Bu ana ilkeler çerçevesinde dava konusu olaya dönüldüğünde, davada, davalının haksız eylemi sonucu 7 gün iş ve gücüne engel olacak şekilde yaralanan dava dışı güvenlik görevlisine davacı idare tarafından 2330 sayılı Nakdi Tazminat ve Aylık Bağlanması Hakkında Kanun’un 3 ncü maddesi gereğince ve yine o maddede gösterilen en yüksek devlet memuru brüt aylığı esas alınmak suretiyle hesaplanıp ödenmesi kararlaştırılan 1.369.900.000.-TL.nin davalı haksız eylem faili borçludan tazmini istenilmektedir. Anılan yasada ödenecek tazminatın rücuan haksız fiil failinden istenebilmesine olanak sağlayan özel bir düzenleme yani rücu hakkı tanınmış değildir. Bu durumda davacı idarenin rücu hakkı genel hükümlere yukarıda da değinildiği üzere BK.nun 51 ve 147 nci maddelerinden kaynaklanmaktadır. Davalı ise, asıl alacaklı güvenlik görevlisine ika ettiği haksız eylem nedeniyle uğradığı gerçek zararı BK.nun 41 ve izleyen maddeleri çerçevesinde gidermekle yükümlüdür. İdarenin bu miktarı aşan ödemeleri halefiyete dayanılarak zarar sorumlusundan istenebilmesi mümkün değildir. Mahkemece böyle bir durumda yapılacak iş; dava dışı güvenlik görevlisinin haksız eylem nedeniyle uğradığı gerçek zararı belirleyip, buna hükmetmekten ibarettir.

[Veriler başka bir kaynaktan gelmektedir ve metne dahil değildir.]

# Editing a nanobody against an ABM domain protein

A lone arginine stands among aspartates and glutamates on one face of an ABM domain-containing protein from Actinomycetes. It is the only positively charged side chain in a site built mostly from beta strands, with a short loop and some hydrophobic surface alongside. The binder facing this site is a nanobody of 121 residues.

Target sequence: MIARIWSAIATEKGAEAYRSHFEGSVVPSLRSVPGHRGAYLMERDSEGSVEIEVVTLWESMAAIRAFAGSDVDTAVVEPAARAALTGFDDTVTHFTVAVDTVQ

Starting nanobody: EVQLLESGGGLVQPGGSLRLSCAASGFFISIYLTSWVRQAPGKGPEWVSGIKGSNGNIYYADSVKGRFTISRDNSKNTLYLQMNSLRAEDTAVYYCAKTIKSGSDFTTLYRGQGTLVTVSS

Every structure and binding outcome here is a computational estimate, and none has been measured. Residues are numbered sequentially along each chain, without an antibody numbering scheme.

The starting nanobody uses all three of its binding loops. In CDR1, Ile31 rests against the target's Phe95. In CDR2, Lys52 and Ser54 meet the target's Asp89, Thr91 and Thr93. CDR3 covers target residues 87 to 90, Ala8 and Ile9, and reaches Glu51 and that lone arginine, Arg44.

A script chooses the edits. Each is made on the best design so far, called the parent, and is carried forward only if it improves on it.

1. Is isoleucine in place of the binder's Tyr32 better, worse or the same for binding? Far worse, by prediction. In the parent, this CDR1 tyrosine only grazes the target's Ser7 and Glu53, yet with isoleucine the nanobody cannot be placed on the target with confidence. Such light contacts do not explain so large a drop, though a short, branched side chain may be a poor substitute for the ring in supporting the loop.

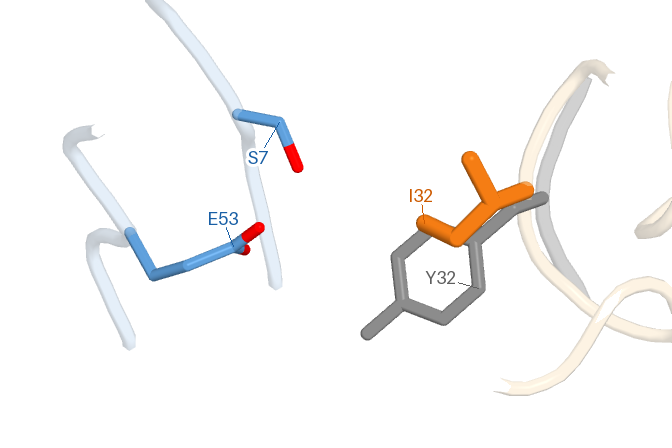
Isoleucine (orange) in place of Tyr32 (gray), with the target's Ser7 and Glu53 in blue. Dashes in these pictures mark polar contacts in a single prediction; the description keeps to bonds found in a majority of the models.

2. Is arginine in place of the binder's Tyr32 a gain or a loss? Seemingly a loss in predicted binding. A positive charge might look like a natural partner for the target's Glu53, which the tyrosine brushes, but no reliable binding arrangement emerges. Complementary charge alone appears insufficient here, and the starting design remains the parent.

Bütün bu ilkeleri dikkate almayan ve idarenin gerçek zarar kapsamını aşan miktar üzerinden yaptığı tüm ödemelerin halefiyet yolu ile haksız eylem faili davalı borçludan istenebileceğine ilişkin sayın çoğunluk düşüncesine katılmadığımızdan, karşı oy kullanmış bulunuyoruz.